AUBURN — A Lewiston man will spend 2½ years in prison for fracturing his 2-month-old son’s skull.

A judge in Androscoggin County Superior Court sentenced Allen-Michael St. Claire, 24, to seven years in prison, but suspended 4½ years as a cap agreed to by St. Claire and prosecutors.

Deputy District Attorney Andrew Robinson asked Active-Retired Justice Carl Bradford to impose that maximum time in prison; defense attorney Leonard Sharon sought less prison time for his client.

Bradford said he could not “in good conscience” give St. Claire less time behind bars.

If the case had gone to trial and St. Claire had been convicted, the prison time he would have to serve would have been closer to 10 years, the maximum for the Class B crime of aggravated assault, Bradford said.

But prosecutors were unsure whether St.
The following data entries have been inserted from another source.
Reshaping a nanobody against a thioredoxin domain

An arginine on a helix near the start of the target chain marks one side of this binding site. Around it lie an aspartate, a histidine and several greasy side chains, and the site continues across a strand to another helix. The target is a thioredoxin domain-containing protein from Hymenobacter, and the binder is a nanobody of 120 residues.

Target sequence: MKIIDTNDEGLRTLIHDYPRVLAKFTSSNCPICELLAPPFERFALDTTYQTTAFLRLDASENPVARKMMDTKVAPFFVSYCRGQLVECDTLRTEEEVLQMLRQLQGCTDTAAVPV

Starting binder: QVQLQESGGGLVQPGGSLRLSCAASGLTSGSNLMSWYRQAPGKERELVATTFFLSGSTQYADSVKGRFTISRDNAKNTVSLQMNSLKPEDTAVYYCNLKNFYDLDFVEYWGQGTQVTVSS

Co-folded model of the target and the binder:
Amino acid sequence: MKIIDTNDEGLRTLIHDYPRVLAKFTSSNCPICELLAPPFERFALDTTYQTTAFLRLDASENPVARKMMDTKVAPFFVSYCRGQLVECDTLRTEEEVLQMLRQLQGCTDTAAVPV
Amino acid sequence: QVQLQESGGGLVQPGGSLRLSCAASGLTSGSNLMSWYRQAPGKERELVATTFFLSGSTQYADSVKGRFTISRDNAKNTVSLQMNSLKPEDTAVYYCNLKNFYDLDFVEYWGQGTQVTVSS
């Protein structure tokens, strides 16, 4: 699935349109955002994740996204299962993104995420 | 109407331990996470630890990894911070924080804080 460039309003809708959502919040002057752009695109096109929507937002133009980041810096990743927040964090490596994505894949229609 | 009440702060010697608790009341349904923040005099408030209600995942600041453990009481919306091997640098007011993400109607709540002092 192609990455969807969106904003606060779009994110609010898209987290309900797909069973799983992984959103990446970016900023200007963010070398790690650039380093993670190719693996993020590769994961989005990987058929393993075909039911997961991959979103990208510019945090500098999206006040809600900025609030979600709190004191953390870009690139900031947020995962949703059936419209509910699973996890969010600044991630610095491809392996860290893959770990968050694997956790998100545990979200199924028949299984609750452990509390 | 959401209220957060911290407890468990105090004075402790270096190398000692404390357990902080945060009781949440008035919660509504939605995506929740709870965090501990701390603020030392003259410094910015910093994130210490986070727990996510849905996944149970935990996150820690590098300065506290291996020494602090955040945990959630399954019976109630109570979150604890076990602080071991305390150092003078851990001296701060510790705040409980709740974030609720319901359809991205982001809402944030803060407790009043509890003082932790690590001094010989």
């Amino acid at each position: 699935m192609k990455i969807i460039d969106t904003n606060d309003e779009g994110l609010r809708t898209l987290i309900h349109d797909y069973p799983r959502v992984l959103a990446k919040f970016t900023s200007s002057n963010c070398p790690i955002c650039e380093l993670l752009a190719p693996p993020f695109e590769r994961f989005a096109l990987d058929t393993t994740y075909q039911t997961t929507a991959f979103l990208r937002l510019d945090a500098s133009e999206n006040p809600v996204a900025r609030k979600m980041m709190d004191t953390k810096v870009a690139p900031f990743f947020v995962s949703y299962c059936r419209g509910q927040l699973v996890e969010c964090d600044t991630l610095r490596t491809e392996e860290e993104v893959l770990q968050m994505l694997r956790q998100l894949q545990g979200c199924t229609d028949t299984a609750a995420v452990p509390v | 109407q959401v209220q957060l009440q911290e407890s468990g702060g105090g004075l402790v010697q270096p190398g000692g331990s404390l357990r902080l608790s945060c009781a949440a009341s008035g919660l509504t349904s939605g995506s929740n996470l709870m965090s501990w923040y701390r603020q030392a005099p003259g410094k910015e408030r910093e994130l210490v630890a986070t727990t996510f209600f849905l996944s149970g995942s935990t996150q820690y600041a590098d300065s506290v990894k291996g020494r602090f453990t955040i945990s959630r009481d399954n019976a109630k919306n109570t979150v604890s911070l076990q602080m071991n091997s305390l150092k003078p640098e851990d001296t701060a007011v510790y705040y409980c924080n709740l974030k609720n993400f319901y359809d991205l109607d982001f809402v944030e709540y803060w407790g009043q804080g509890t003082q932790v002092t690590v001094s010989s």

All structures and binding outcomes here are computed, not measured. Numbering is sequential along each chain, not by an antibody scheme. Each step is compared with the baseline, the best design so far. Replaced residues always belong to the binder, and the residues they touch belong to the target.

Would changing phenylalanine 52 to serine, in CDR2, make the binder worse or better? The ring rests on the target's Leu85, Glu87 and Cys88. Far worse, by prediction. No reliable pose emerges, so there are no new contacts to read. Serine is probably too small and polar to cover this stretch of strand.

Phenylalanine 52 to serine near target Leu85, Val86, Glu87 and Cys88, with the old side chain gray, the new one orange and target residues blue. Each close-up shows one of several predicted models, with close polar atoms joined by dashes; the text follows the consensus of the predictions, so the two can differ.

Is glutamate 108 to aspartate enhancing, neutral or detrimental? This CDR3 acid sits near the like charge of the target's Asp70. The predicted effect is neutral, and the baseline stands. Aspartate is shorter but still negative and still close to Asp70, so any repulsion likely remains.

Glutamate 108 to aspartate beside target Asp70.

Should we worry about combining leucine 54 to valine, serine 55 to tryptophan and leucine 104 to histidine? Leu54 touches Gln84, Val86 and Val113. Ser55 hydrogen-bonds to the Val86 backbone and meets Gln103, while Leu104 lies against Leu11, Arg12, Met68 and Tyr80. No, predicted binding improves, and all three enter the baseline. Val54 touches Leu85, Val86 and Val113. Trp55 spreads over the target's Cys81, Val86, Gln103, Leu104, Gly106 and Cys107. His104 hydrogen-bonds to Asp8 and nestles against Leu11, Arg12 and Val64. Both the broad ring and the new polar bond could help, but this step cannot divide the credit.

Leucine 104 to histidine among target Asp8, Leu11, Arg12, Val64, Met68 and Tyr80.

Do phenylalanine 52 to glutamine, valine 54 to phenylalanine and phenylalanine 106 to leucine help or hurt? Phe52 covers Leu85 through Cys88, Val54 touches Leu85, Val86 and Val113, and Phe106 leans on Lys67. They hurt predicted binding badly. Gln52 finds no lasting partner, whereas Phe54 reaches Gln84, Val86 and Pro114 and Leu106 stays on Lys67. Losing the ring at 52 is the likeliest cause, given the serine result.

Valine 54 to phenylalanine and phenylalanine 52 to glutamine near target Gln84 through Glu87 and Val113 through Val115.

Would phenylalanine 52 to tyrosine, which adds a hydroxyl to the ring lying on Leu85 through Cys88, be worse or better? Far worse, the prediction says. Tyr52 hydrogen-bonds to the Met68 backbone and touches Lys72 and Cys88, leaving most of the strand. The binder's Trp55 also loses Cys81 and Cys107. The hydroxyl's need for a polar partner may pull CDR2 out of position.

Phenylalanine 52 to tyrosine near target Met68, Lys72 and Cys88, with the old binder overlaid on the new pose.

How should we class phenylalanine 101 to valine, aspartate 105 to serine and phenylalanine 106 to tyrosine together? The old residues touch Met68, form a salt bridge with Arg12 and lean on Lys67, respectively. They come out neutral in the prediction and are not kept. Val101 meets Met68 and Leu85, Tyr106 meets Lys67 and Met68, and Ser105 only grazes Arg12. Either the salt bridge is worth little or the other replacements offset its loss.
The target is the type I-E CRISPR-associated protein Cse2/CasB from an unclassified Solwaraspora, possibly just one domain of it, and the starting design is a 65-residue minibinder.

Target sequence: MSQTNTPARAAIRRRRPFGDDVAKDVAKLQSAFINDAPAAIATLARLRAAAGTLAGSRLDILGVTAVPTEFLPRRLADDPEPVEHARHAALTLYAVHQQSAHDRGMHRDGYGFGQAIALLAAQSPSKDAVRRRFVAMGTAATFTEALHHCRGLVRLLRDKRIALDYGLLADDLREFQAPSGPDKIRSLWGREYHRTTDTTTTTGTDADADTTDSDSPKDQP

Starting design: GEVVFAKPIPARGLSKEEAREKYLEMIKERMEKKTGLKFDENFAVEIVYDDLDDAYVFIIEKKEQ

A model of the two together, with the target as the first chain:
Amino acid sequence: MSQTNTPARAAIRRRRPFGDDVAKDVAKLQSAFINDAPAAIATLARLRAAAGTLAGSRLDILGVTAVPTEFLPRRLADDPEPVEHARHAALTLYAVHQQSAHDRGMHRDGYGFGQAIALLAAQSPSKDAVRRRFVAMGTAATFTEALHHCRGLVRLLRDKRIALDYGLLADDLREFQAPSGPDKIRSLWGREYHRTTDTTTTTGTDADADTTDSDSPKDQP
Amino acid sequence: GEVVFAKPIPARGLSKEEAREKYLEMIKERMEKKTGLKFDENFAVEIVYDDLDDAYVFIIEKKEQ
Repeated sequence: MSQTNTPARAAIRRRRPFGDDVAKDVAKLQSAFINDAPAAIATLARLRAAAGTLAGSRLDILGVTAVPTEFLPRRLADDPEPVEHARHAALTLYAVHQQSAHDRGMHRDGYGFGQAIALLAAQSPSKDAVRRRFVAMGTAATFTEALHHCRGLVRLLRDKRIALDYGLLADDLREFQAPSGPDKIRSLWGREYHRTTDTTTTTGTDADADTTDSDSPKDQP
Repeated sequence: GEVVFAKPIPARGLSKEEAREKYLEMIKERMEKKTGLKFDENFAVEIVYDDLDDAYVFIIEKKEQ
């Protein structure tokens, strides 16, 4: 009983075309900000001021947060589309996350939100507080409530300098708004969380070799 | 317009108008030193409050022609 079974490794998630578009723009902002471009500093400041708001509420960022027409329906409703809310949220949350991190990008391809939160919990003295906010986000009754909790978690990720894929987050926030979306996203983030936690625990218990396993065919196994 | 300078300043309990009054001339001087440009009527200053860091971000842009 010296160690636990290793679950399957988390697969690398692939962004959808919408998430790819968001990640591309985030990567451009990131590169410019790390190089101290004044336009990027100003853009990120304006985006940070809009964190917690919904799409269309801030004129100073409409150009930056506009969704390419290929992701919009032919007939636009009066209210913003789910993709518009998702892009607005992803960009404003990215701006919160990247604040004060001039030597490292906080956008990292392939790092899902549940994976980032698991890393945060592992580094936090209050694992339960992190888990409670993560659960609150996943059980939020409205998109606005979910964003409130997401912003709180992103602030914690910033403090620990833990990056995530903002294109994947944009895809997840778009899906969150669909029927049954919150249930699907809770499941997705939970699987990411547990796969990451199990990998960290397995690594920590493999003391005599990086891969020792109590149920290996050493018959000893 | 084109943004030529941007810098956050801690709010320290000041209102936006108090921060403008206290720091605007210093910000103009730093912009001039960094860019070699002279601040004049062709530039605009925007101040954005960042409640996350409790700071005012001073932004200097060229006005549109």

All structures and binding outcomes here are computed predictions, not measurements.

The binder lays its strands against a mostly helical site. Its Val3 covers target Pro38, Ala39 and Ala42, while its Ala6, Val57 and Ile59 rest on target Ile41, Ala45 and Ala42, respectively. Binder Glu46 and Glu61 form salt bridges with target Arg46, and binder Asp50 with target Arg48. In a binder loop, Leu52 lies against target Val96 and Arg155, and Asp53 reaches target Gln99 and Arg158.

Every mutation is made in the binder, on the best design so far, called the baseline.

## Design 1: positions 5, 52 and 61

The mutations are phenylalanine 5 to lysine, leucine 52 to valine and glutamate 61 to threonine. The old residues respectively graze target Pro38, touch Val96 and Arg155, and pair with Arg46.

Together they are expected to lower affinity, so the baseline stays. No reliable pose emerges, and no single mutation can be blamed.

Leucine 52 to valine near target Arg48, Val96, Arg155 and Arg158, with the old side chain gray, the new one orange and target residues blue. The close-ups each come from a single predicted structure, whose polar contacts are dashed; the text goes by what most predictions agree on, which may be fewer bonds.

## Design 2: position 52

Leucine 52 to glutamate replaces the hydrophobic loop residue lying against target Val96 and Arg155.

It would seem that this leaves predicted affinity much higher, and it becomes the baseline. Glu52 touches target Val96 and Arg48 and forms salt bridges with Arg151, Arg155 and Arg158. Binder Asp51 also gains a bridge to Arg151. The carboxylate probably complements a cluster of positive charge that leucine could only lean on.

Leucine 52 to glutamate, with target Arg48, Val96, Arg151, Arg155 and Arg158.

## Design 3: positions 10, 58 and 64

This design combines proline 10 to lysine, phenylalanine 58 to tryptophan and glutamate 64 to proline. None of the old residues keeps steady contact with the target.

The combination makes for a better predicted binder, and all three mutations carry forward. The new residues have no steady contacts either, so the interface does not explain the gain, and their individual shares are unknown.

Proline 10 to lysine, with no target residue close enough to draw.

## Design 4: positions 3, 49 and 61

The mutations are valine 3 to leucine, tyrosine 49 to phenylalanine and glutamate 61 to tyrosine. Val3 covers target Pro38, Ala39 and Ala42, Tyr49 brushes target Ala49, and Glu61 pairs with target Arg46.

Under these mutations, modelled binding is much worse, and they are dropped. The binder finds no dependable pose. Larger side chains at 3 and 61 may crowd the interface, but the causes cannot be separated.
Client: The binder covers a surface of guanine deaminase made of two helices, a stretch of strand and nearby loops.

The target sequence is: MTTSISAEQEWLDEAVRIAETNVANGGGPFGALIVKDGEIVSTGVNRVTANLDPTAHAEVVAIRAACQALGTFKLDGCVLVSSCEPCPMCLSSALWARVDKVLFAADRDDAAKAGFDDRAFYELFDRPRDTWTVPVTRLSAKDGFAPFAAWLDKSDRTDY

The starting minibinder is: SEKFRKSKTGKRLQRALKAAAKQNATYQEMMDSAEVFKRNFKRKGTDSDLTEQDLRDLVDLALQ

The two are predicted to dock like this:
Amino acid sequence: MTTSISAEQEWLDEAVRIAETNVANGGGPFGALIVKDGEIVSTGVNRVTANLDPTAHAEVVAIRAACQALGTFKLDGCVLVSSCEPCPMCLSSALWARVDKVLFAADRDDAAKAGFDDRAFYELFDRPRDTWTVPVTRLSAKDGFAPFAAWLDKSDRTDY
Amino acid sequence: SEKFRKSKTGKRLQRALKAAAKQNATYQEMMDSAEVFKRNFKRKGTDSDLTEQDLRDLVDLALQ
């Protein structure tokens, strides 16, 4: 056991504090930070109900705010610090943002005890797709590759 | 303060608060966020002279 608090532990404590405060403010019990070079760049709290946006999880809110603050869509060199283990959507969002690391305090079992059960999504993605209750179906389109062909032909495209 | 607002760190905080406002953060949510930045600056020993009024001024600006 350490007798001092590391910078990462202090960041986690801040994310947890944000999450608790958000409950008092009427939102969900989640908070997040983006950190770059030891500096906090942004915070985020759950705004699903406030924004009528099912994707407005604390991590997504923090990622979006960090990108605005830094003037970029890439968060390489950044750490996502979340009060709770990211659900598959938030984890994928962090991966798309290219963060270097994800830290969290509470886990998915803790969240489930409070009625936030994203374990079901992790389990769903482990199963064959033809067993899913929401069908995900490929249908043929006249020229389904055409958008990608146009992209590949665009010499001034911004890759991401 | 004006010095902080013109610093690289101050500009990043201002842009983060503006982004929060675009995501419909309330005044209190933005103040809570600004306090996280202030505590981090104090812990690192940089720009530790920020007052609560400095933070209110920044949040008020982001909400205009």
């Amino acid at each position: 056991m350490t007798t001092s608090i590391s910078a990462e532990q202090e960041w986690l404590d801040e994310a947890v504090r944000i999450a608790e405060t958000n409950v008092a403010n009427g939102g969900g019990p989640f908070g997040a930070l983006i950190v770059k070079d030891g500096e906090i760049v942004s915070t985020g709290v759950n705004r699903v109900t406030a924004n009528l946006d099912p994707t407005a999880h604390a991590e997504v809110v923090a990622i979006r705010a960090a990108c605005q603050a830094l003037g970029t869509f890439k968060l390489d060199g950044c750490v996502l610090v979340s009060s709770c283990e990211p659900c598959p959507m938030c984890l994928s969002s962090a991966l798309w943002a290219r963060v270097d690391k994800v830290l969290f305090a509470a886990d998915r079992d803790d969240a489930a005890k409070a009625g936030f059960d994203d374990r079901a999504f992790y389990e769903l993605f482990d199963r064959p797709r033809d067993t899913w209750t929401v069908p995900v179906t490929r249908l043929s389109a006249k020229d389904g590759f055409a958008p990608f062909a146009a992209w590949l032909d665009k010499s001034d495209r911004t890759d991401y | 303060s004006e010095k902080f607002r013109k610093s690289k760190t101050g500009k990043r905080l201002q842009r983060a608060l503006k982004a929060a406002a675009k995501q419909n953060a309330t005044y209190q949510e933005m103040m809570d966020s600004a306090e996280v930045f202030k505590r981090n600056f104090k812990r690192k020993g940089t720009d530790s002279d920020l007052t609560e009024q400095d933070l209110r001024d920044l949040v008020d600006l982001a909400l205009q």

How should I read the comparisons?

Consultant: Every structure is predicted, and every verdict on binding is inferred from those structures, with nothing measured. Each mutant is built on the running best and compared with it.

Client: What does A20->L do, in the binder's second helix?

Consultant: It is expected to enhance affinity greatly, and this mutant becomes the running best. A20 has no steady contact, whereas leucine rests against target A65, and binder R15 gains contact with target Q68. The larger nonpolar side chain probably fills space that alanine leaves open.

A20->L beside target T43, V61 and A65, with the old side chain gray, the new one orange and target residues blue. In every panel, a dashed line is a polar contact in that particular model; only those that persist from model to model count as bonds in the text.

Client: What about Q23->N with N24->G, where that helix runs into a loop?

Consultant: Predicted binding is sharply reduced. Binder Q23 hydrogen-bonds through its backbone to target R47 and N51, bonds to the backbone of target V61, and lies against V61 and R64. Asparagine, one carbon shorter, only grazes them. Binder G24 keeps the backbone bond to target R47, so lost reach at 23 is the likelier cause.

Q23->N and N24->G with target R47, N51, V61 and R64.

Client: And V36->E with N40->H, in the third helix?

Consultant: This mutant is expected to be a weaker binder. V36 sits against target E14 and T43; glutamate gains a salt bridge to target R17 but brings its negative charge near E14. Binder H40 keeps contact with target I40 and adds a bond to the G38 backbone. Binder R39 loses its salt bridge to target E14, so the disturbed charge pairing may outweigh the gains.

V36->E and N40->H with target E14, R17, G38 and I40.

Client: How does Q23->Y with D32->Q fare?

Claire’s confession would have been allowed at trial, considering his admissions were made before he was informed of his constitutional rights.

The greatest aggravating factor in the case was the age of the “helpless baby,” Bradford said.

Bonnie Corbin told the judge Tuesday that when she woke up on May 10, 2013, at her Auburn home, the right side of her son’s head was swollen to twice its normal size and had a greenish hue.

St. Claire denied any knowledge of the injury, then looked to deflect the blame. He said a fan had fallen on their baby, Connor, who was rushed from the pediatrician’s office to the hospital. Only later did St. Claire admit to having slammed his son’s head into a door frame because he was fussy from a bout of pneumonia.

Corbin said St. Claire had cared more about what was going to happen to himself than their baby. For the past 14 months, he has been free to party with friends, she said.

Corbin’s mother, Tracey Matzen, told the judge St. Claire had not shown signs of remorse.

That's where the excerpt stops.